Return each line of the entries that holds the string "exceed".

── Record extracts ──

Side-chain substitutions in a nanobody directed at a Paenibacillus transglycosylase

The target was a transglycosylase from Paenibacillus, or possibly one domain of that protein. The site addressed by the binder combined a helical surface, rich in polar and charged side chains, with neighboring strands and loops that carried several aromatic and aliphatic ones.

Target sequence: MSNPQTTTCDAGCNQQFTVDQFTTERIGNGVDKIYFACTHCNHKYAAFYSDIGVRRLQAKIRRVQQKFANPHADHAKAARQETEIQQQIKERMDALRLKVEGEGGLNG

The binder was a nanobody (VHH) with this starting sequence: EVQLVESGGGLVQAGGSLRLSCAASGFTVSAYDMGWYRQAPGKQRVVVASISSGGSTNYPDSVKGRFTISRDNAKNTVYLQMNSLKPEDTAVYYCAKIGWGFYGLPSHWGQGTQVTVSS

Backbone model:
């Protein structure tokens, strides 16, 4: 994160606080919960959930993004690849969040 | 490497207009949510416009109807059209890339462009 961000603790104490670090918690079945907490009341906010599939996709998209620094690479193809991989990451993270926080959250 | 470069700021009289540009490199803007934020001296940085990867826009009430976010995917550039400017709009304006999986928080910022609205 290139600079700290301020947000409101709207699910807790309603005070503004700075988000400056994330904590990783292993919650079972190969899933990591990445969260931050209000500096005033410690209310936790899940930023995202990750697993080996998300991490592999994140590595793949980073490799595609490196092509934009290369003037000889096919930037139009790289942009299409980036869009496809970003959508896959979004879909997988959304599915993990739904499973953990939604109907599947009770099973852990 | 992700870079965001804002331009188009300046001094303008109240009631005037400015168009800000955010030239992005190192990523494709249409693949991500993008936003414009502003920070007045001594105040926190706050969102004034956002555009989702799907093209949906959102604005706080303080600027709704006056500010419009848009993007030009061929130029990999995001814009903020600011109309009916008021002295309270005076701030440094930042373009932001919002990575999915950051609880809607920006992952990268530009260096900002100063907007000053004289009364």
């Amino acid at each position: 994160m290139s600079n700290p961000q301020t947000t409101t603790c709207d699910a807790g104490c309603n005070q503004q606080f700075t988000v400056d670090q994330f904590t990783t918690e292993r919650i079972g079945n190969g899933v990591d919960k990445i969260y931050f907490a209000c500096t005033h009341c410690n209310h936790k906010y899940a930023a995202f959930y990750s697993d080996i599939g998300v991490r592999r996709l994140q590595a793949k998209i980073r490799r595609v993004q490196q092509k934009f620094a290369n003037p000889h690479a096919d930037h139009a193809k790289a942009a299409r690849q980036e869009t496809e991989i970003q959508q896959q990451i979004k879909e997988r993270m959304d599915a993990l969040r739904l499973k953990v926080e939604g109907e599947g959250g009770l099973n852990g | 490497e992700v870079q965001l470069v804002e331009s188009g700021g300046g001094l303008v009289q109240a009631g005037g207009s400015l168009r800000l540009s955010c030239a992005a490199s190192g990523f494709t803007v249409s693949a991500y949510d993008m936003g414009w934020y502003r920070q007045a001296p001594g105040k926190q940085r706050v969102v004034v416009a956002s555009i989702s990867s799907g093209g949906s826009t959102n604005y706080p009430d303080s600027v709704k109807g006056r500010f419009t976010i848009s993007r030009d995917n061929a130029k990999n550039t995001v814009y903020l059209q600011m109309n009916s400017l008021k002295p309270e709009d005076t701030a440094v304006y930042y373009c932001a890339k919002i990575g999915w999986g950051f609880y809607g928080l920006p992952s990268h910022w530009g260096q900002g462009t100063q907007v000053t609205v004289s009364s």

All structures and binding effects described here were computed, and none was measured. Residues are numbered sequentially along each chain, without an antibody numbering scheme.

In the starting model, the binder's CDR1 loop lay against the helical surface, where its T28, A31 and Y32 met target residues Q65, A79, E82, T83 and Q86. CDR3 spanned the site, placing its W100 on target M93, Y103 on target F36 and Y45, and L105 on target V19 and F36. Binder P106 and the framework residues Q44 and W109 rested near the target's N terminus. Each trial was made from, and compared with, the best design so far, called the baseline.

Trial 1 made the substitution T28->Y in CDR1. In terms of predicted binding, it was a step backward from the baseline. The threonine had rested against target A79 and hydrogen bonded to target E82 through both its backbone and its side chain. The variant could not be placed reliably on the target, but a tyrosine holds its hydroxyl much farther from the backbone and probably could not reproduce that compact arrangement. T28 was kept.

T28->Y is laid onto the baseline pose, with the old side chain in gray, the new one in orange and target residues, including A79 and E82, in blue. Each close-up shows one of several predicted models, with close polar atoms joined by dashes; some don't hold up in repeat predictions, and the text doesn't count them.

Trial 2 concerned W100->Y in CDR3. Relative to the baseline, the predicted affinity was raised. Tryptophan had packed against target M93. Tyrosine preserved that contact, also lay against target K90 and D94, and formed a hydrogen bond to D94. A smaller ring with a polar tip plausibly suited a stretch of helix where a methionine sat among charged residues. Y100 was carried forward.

───
── Record extracts ──

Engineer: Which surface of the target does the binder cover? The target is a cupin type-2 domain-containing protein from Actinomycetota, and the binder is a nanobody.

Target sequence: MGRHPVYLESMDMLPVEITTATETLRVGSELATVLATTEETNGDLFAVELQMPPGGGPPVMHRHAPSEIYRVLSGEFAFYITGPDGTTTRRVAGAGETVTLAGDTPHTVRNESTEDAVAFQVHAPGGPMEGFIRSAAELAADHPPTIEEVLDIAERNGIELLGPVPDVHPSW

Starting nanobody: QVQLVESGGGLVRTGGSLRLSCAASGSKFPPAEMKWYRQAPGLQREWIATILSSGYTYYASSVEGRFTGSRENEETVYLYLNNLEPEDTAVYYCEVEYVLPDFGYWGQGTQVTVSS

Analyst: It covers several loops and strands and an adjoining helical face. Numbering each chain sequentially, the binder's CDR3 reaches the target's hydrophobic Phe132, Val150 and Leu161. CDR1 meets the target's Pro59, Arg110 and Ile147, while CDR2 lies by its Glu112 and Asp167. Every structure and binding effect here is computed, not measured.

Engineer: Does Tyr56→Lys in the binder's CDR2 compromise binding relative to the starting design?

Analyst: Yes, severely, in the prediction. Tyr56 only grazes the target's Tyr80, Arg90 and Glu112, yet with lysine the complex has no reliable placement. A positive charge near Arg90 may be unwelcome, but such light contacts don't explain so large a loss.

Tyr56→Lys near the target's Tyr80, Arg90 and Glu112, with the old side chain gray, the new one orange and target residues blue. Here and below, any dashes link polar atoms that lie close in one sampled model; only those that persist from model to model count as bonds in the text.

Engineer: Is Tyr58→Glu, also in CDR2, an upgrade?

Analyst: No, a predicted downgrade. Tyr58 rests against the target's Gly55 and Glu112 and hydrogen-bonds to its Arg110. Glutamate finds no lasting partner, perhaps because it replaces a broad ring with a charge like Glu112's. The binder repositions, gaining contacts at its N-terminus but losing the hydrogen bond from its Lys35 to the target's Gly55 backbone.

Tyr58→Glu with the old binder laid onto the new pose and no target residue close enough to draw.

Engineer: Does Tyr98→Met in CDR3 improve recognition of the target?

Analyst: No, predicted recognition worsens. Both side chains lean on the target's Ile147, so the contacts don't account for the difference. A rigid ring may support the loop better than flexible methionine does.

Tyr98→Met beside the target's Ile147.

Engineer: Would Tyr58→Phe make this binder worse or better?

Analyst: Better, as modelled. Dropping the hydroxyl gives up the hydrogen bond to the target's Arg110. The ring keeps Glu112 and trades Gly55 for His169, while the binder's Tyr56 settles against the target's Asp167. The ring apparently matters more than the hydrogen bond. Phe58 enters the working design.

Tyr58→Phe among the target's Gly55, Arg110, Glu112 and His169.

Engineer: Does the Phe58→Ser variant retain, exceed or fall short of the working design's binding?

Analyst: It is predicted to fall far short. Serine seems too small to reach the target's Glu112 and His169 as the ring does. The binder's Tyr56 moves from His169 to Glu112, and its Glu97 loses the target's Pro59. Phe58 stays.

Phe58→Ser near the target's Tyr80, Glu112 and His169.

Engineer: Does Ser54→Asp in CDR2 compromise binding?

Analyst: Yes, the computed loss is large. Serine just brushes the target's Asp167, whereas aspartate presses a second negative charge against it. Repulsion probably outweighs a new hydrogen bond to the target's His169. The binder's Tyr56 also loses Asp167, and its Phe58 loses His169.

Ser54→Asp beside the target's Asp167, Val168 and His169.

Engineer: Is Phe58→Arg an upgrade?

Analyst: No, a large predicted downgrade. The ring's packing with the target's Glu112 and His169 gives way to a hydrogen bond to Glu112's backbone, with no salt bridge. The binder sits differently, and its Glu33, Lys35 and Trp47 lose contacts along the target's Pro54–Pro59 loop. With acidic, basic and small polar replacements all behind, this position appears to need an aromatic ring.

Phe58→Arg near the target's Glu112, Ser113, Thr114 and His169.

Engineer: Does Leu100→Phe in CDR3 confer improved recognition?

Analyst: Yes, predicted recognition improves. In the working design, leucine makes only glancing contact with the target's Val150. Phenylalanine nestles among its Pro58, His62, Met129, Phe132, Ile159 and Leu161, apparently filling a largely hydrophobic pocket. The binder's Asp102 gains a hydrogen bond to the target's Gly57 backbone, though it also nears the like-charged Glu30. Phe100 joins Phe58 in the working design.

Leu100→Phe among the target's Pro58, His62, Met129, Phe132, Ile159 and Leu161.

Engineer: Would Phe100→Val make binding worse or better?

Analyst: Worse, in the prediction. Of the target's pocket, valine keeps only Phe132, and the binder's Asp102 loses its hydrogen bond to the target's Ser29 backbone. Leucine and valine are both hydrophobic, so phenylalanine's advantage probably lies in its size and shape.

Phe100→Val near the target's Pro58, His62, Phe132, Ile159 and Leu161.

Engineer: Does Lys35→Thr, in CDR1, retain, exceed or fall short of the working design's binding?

───

# Solution for this problem
Engineer: Does the Phe58→Ser variant retain, exceed or fall short of the working design's binding?
Engineer: Does Lys35→Thr, in CDR1, retain, exceed or fall short of the working design's binding?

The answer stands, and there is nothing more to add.